Le 27 août 2002, on sonna à ma porte. Elle était plantée là sur le tapis devant l'entrée. On se regarda pendant quelques secondes qui parurent une éternité, puis je me décidai à la faire entrer. Elle s'écroula dans mes bras si fort qu'elle me fit basculer à terre. Elle avait les yeux clos, elle respirait mais je trouvais son souffle si lointain que je la giflai pour qu'elle se réveille. Au bout d'un moment elle finit par ouvrir les yeux, elle me fixa, « je t'aime », et elle referma ses yeux. A bout de force, ne sachant plus la réveiller, je décidai d'appeler le SAMU. Je demandai à une voisine de garder mon fils et je partis dans la camionnette à ses côtés.
Déjà trois heures et demie que je faisais des allers et retour de long en large dans la salle d'attente, quand enfin une infirmière vint me voir :
« - vous êtes de la famille ?
- non, pas du tout.
- pourriez-vous joindre sa famille ?
- je ne connais pas sa famille, je ne sais pas où elle vit, je ne connais même pas son nom de famille.
- Que faisait donc cette jeune fille chez vous alors ?
- ...
- Bon, ne vous inquiétez pas, nous allons trouver nous-mêmes.
- Merci. Je peux la voir ?
- Non, vous n'êtes pas de la famille, mais attendez sa famille, peut-être vous donneront-ils la permission de la voir, cela m'étonnerait cependant. »
Je ne pouvais pas attendre la famille, je ne savais pas de quelle manière expliquer à sa mère que je faisais partie de la vie de sa fille. Je rentrai alors chez moi, dépitée, abattue. Comment aurais-je connaissance de l'évolution de sa santé ? Je me remémorai alors la conversation avec l'infirmière: non seulement je ne connaissais pas son nom de famille, mais je n'avais pas le moindre souvenir qu'elle m'ait un jour dit son prénom. J'avais fait l'amour avec une personne dont j'ignorais tout de l'identité, j'avais tout donné et beaucoup pris sans savoir à qui j'offrais sans savoir qui me faisait ce cadeau d'amour. Pourquoi était-elle venue chez moi hier soir ? Pourquoi m'aimait-elle ? Je n'avais pas voulu de son amour, mais j'avais dû être trop égoïste à vouloir la noyer du mien sans m'apercevoir qu'elle aussi voulut me noyer. Il fallait que je trouve un moyen de la revoir. Elle avait sans doute eu un malaise sans gravité, le même genre d'étourdissement qu'elle me faisait vivre lorsque mon regard rencontrait le sien.

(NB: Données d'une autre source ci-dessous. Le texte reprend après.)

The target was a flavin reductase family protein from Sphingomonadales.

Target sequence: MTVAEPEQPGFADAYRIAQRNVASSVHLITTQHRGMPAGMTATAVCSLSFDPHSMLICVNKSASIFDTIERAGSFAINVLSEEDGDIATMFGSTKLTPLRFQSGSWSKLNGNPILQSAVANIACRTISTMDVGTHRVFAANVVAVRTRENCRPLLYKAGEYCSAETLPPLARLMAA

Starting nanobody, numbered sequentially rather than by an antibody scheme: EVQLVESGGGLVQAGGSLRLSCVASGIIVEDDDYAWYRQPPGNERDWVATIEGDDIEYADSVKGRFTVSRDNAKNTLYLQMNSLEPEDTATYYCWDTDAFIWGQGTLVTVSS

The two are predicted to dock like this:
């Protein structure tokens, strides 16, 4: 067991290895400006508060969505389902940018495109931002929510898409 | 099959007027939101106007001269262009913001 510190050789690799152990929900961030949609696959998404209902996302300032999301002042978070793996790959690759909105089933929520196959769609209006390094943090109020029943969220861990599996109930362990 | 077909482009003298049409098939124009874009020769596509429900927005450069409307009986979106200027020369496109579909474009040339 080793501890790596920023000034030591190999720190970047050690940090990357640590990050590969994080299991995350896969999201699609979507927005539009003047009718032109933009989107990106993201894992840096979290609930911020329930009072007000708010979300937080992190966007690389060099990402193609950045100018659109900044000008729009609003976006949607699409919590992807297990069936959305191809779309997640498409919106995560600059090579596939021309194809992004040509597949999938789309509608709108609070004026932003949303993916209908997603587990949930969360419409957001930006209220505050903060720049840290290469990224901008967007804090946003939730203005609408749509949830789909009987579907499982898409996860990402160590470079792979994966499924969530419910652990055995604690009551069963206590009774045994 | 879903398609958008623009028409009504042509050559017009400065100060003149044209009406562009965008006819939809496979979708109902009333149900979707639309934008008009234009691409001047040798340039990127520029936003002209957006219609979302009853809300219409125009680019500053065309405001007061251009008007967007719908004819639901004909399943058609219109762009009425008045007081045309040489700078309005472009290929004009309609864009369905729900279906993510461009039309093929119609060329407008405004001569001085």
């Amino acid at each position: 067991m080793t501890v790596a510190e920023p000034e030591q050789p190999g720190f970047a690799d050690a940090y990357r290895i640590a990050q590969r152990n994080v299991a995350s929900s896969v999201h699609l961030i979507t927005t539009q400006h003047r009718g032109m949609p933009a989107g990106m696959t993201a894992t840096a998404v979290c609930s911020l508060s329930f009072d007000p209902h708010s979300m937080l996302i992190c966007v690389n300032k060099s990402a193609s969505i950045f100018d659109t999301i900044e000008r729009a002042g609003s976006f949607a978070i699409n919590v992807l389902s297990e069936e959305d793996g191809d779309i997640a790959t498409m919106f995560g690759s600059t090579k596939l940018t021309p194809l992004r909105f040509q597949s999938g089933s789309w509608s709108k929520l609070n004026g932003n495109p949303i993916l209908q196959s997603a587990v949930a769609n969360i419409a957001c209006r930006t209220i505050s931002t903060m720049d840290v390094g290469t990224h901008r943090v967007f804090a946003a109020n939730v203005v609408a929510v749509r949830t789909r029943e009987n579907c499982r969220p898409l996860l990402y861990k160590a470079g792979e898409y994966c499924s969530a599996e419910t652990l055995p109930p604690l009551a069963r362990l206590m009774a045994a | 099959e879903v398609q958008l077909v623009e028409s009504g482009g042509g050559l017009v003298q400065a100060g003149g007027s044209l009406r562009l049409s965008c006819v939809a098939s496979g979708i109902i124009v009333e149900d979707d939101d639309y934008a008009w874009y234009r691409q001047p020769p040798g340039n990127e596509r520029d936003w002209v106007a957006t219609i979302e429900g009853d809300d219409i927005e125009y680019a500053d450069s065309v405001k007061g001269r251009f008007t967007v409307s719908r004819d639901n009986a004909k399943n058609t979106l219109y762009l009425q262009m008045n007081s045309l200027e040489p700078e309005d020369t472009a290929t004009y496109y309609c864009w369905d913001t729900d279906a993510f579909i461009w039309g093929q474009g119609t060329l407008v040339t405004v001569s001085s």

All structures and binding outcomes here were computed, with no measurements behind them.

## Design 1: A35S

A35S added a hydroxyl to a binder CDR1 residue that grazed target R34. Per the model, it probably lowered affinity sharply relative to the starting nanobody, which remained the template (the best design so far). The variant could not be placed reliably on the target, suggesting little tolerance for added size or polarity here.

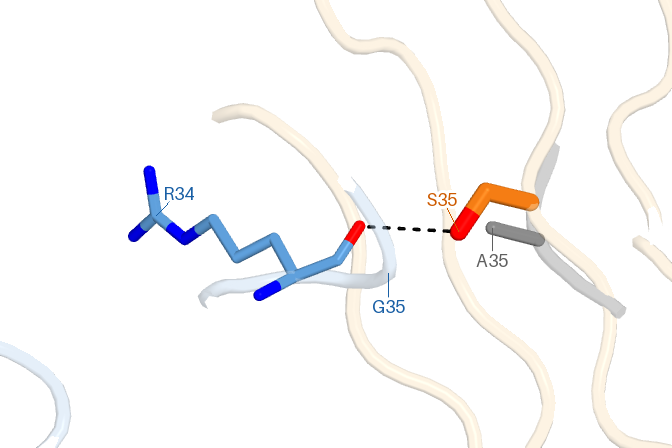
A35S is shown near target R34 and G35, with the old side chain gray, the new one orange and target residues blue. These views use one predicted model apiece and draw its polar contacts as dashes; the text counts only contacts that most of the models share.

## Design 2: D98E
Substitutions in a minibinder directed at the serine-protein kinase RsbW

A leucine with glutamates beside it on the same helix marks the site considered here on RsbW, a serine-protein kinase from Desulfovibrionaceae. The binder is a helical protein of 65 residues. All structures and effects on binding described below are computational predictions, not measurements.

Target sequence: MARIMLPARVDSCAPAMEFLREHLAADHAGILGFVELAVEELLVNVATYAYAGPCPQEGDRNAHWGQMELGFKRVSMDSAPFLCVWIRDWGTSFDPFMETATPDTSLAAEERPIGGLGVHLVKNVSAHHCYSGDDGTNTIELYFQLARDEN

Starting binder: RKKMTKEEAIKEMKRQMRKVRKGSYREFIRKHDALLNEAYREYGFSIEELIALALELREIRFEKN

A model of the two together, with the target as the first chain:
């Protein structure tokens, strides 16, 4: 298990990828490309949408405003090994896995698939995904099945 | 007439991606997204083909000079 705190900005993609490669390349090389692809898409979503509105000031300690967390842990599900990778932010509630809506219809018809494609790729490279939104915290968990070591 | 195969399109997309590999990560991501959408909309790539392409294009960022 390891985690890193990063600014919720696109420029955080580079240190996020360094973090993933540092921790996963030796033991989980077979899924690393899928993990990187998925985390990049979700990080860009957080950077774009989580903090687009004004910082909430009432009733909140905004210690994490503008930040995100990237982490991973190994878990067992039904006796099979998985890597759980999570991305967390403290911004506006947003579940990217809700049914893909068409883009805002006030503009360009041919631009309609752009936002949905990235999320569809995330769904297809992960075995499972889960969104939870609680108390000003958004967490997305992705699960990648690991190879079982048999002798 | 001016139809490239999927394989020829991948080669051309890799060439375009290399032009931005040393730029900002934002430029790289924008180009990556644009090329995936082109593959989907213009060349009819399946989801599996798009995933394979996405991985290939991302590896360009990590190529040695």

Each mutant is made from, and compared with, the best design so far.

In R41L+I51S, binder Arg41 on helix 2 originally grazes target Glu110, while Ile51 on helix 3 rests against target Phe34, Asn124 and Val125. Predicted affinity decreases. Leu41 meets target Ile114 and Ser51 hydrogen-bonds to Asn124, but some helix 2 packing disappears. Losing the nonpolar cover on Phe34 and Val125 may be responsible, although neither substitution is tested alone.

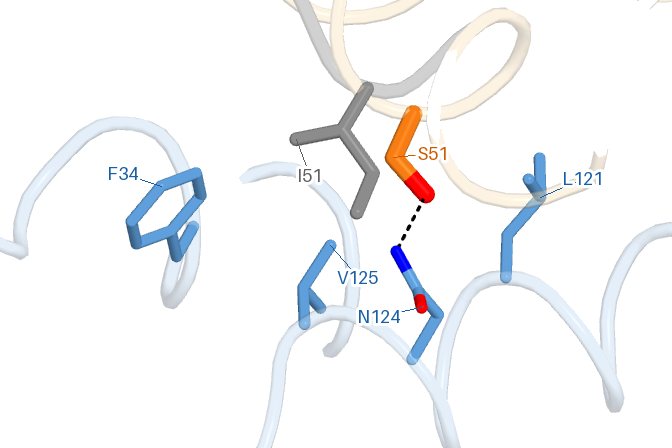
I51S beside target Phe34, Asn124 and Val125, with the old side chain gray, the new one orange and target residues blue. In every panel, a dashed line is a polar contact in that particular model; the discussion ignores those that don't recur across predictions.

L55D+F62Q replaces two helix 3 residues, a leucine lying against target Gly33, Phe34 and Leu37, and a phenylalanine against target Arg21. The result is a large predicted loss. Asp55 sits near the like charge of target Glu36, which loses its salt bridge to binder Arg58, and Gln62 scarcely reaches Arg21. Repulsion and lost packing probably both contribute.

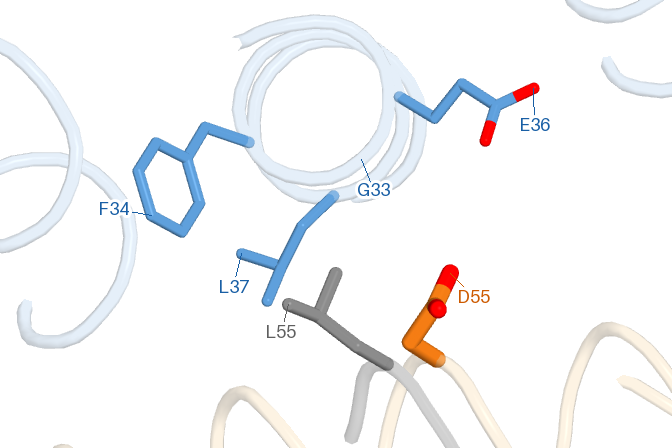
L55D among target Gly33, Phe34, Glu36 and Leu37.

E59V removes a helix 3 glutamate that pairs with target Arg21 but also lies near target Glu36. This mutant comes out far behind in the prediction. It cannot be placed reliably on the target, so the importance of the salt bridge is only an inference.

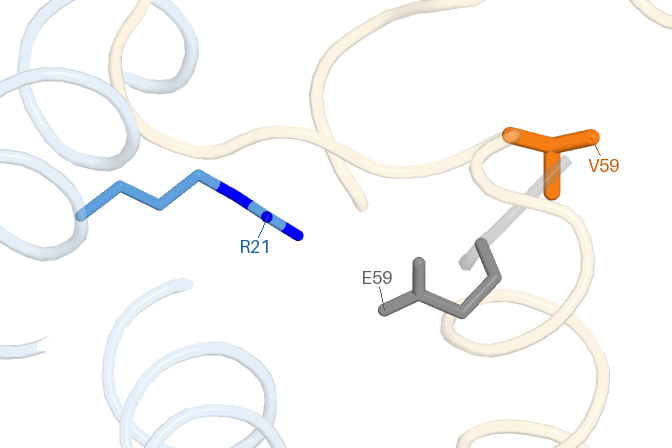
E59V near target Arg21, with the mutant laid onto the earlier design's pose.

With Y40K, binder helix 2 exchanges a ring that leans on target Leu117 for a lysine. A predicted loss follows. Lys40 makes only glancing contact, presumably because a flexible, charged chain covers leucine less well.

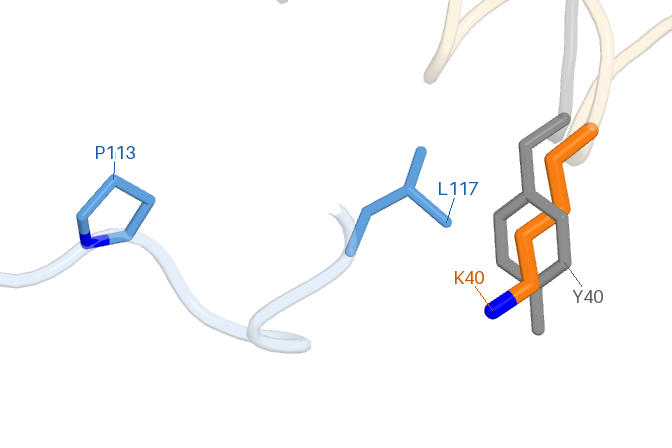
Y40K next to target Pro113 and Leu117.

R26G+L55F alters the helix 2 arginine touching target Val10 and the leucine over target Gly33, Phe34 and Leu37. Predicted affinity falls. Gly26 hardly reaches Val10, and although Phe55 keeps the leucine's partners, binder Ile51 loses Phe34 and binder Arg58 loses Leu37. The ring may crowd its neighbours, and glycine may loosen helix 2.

Le lendemain matin, je décidai de faire un détour avant de conduire mon fils à l'école et je m'arrêtai face au lycée. J'étais pile à l'heure de nos anciens rendez-vous lointains, mais je ne la vis pas, je fis ce détour quatre jours de suite. Le vendredi matin, un jeune homme, que je reconnus ensuite comme étant le petit ami de ma belle, vint vers moi
« - vous cherchez Mathilde ?
- je ne sais pas.
- je vous connais, Mathilde m'a souvent parlé de vous, elle a même séché des cours pour prendre un pot avec vous.
- oui je cherche Mathilde, où est-elle ?
- elle est morte madame.
- COMMENT ????
- Elle est décédée il y a 5 jours à l'hôpital.
- Comment ... ? pourquoi ??? Que s'est-il passé ?
- Elle a fait une overdose de médicaments, c'est tout ce que je sais madame, on l'a enterrée avant-hier.
- Où ?
- Je vous donne le faire-part.
- Merci. Je te remercie. Au revoir. »
Ma vie basculait pour la seconde fois. Je connaissais désormais son prénom, je l'aimais mais jamais elle ne connaîtrait mon secret.